Could you give back every record below exactly, leaving out the pictures?

### DATA TO USE
----------------

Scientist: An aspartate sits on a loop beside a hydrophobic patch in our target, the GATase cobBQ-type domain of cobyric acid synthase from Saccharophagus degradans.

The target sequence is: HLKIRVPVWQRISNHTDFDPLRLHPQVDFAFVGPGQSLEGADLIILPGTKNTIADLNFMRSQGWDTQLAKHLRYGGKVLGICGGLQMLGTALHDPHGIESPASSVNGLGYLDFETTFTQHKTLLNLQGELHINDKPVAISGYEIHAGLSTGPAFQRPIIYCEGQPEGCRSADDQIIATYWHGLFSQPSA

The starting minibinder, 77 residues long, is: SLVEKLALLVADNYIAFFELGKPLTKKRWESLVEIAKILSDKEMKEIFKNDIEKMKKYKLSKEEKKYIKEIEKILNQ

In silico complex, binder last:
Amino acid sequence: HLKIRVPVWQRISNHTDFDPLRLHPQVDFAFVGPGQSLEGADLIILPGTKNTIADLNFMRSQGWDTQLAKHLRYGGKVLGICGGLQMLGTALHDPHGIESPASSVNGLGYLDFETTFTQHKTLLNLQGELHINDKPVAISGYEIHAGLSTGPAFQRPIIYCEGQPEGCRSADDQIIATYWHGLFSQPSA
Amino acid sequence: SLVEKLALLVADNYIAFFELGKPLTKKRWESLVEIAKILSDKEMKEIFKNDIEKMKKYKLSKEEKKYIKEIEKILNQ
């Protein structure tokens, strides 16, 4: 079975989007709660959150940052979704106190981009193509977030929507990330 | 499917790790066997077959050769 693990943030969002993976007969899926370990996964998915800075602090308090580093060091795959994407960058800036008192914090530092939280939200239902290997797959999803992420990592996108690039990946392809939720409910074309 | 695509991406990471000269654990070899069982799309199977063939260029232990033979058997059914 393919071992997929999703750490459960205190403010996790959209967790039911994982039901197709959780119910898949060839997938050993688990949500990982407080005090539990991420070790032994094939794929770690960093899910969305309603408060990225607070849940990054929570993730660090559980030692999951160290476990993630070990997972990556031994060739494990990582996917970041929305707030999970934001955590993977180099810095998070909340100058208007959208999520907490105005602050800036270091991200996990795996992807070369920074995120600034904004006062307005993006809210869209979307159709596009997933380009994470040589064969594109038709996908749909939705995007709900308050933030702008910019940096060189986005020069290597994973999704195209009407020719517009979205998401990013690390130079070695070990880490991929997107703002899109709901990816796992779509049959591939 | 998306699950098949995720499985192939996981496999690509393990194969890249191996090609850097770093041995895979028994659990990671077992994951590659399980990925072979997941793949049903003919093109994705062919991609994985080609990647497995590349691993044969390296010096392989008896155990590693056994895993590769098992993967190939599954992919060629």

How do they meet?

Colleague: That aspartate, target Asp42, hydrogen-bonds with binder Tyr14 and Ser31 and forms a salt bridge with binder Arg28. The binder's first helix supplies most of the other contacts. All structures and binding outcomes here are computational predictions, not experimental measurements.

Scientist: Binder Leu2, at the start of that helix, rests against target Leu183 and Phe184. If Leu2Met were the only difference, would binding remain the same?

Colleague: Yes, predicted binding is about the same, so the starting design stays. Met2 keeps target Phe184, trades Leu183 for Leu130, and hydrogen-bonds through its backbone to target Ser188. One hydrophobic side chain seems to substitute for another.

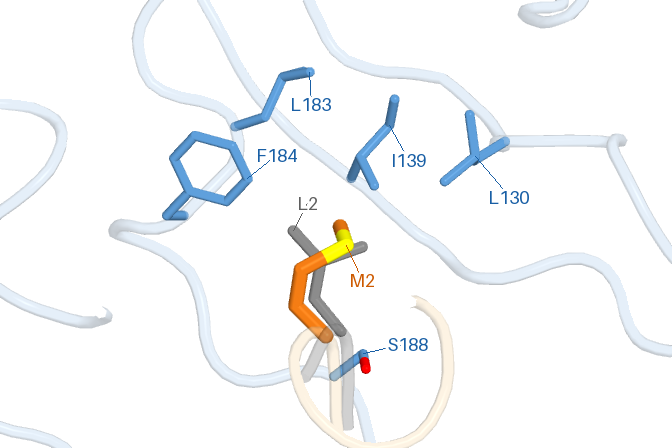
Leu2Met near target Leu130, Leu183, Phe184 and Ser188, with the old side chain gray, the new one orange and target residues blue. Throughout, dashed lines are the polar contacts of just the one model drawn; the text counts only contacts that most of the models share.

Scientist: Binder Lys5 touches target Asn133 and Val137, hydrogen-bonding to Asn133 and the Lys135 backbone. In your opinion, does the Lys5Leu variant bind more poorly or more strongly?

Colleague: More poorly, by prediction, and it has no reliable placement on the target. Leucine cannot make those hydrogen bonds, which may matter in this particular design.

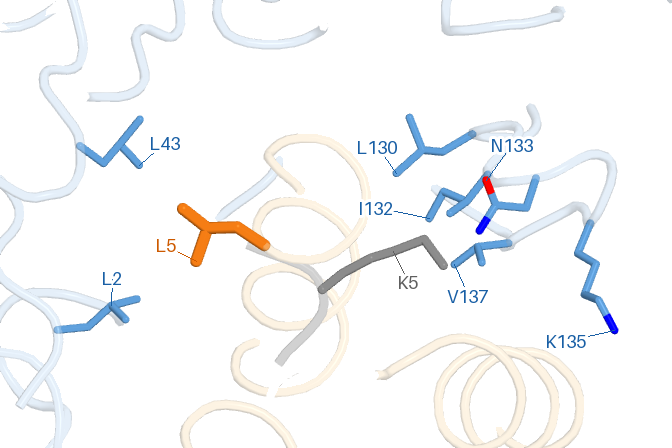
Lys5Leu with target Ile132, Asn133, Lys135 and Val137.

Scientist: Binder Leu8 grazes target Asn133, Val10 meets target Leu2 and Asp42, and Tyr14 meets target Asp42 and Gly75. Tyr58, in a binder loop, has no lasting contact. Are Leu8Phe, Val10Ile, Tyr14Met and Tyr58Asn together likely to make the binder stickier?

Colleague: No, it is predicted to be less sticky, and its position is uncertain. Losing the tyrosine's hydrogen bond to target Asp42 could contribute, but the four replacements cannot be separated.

----------------

### RESPONSE
Scientist: An aspartate sits on a loop beside a hydrophobic patch in our target, the GATase cobBQ-type domain of cobyric acid synthase from Saccharophagus degradans.

The target sequence is: HLKIRVPVWQRISNHTDFDPLRLHPQVDFAFVGPGQSLEGADLIILPGTKNTIADLNFMRSQGWDTQLAKHLRYGGKVLGICGGLQMLGTALHDPHGIESPASSVNGLGYLDFETTFTQHKTLLNLQGELHINDKPVAISGYEIHAGLSTGPAFQRPIIYCEGQPEGCRSADDQIIATYWHGLFSQPSA

The starting minibinder, 77 residues long, is: SLVEKLALLVADNYIAFFELGKPLTKKRWESLVEIAKILSDKEMKEIFKNDIEKMKKYKLSKEEKKYIKEIEKILNQ

In silico complex, binder last:
Amino acid sequence: HLKIRVPVWQRISNHTDFDPLRLHPQVDFAFVGPGQSLEGADLIILPGTKNTIADLNFMRSQGWDTQLAKHLRYGGKVLGICGGLQMLGTALHDPHGIESPASSVNGLGYLDFETTFTQHKTLLNLQGELHINDKPVAISGYEIHAGLSTGPAFQRPIIYCEGQPEGCRSADDQIIATYWHGLFSQPSA
Amino acid sequence: SLVEKLALLVADNYIAFFELGKPLTKKRWESLVEIAKILSDKEMKEIFKNDIEKMKKYKLSKEEKKYIKEIEKILNQ
């Protein structure tokens, strides 16, 4: 079975989007709660959150940052979704106190981009193509977030929507990330 | 499917790790066997077959050769 693990943030969002993976007969899926370990996964998915800075602090308090580093060091795959994407960058800036008192914090530092939280939200239902290997797959999803992420990592996108690039990946392809939720409910074309 | 695509991406990471000269654990070899069982799309199977063939260029232990033979058997059914 393919071992997929999703750490459960205190403010996790959209967790039911994982039901197709959780119910898949060839997938050993688990949500990982407080005090539990991420070790032994094939794929770690960093899910969305309603408060990225607070849940990054929570993730660090559980030692999951160290476990993630070990997972990556031994060739494990990582996917970041929305707030999970934001955590993977180099810095998070909340100058208007959208999520907490105005602050800036270091991200996990795996992807070369920074995120600034904004006062307005993006809210869209979307159709596009997933380009994470040589064969594109038709996908749909939705995007709900308050933030702008910019940096060189986005020069290597994973999704195209009407020719517009979205998401990013690390130079070695070990880490991929997107703002899109709901990816796992779509049959591939 | 998306699950098949995720499985192939996981496999690509393990194969890249191996090609850097770093041995895979028994659990990671077992994951590659399980990925072979997941793949049903003919093109994705062919991609994985080609990647497995590349691993044969390296010096392989008896155990590693056994895993590769098992993967190939599954992919060629």

How do they meet?

Colleague: That aspartate, target Asp42, hydrogen-bonds with binder Tyr14 and Ser31 and forms a salt bridge with binder Arg28. The binder's first helix supplies most of the other contacts. All structures and binding outcomes here are computational predictions, not experimental measurements.

Scientist: Binder Leu2, at the start of that helix, rests against target Leu183 and Phe184. If Leu2Met were the only difference, would binding remain the same?

Colleague: Yes, predicted binding is about the same, so the starting design stays. Met2 keeps target Phe184, trades Leu183 for Leu130, and hydrogen-bonds through its backbone to target Ser188. One hydrophobic side chain seems to substitute for another.

Leu2Met near target Leu130, Leu183, Phe184 and Ser188, with the old side chain gray, the new one orange and target residues blue. Throughout, dashed lines are the polar contacts of just the one model drawn; the text counts only contacts that most of the models share.

Scientist: Binder Lys5 touches target Asn133 and Val137, hydrogen-bonding to Asn133 and the Lys135 backbone. In your opinion, does the Lys5Leu variant bind more poorly or more strongly?

Colleague: More poorly, by prediction, and it has no reliable placement on the target. Leucine cannot make those hydrogen bonds, which may matter in this particular design.

Lys5Leu with target Ile132, Asn133, Lys135 and Val137.

Scientist: Binder Leu8 grazes target Asn133, Val10 meets target Leu2 and Asp42, and Tyr14 meets target Asp42 and Gly75. Tyr58, in a binder loop, has no lasting contact. Are Leu8Phe, Val10Ile, Tyr14Met and Tyr58Asn together likely to make the binder stickier?

Colleague: No, it is predicted to be less sticky, and its position is uncertain. Losing the tyrosine's hydrogen bond to target Asp42 could contribute, but the four replacements cannot be separated.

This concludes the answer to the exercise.